Activity: From the listing below, copy every line with the word "helix".

- - - - - - -

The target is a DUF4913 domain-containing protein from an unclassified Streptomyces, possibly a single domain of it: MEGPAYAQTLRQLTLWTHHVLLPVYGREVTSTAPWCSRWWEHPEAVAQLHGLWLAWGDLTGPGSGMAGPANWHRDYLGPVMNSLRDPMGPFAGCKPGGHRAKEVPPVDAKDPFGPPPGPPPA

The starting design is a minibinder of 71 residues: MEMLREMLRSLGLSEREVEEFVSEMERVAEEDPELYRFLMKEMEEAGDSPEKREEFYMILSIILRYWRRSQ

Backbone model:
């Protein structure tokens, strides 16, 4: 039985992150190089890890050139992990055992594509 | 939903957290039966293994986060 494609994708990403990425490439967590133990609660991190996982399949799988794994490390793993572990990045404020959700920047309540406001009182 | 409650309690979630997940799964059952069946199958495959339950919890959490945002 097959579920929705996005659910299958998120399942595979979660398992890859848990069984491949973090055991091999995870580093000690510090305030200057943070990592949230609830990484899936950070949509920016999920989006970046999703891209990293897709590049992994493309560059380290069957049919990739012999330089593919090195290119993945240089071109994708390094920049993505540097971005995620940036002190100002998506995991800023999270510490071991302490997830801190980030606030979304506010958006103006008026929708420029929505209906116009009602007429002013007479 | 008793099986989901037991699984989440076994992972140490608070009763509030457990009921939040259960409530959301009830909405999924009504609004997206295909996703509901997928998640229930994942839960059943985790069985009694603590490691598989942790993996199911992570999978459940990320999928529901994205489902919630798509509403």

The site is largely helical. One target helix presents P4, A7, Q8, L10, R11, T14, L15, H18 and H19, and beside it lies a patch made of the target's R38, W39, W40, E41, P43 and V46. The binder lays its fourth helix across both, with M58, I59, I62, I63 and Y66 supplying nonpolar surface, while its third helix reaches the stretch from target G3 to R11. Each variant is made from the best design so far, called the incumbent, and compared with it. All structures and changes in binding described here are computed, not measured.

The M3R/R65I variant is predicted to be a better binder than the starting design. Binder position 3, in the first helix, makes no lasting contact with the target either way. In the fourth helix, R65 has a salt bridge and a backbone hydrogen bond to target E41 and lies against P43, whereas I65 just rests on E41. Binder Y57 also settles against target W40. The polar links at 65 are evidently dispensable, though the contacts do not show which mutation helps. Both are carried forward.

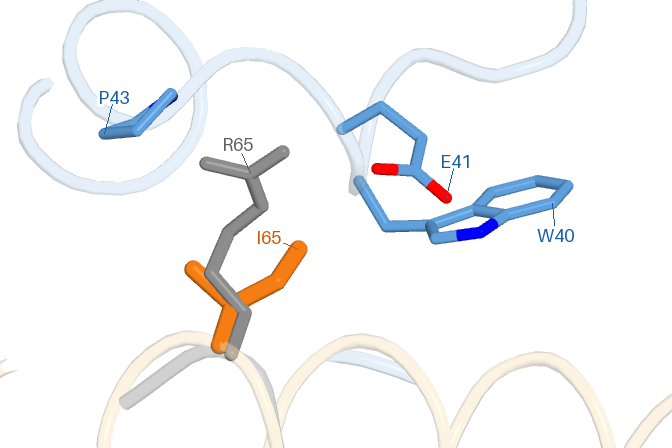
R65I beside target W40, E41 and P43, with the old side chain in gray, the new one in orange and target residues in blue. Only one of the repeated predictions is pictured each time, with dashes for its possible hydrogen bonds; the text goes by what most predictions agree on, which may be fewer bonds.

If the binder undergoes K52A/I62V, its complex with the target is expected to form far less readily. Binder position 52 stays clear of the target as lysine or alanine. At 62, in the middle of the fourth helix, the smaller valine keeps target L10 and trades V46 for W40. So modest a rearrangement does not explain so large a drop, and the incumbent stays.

- - - - - - -

Task answer:
The site is largely helical. One target helix presents P4, A7, Q8, L10, R11, T14, L15, H18 and H19, and beside it lies a patch made of the target's R38, W39, W40, E41, P43 and V46. The binder lays its fourth helix across both, with M58, I59, I62, I63 and Y66 supplying nonpolar surface, while its third helix reaches the stretch from target G3 to R11. Each variant is made from the best design so far, called the incumbent, and compared with it. All structures and changes in binding described here are computed, not measured.
The M3R/R65I variant is predicted to be a better binder than the starting design. Binder position 3, in the first helix, makes no lasting contact with the target either way. In the fourth helix, R65 has a salt bridge and a backbone hydrogen bond to target E41 and lies against P43, whereas I65 just rests on E41. Binder Y57 also settles against target W40. The polar links at 65 are evidently dispensable, though the contacts do not show which mutation helps. Both are carried forward.
If the binder undergoes K52A/I62V, its complex with the target is expected to form far less readily. Binder position 52 stays clear of the target as lysine or alanine. At 62, in the middle of the fourth helix, the smaller valine keeps target L10 and trades V46 for W40. So modest a rearrangement does not explain so large a drop, and the incumbent stays.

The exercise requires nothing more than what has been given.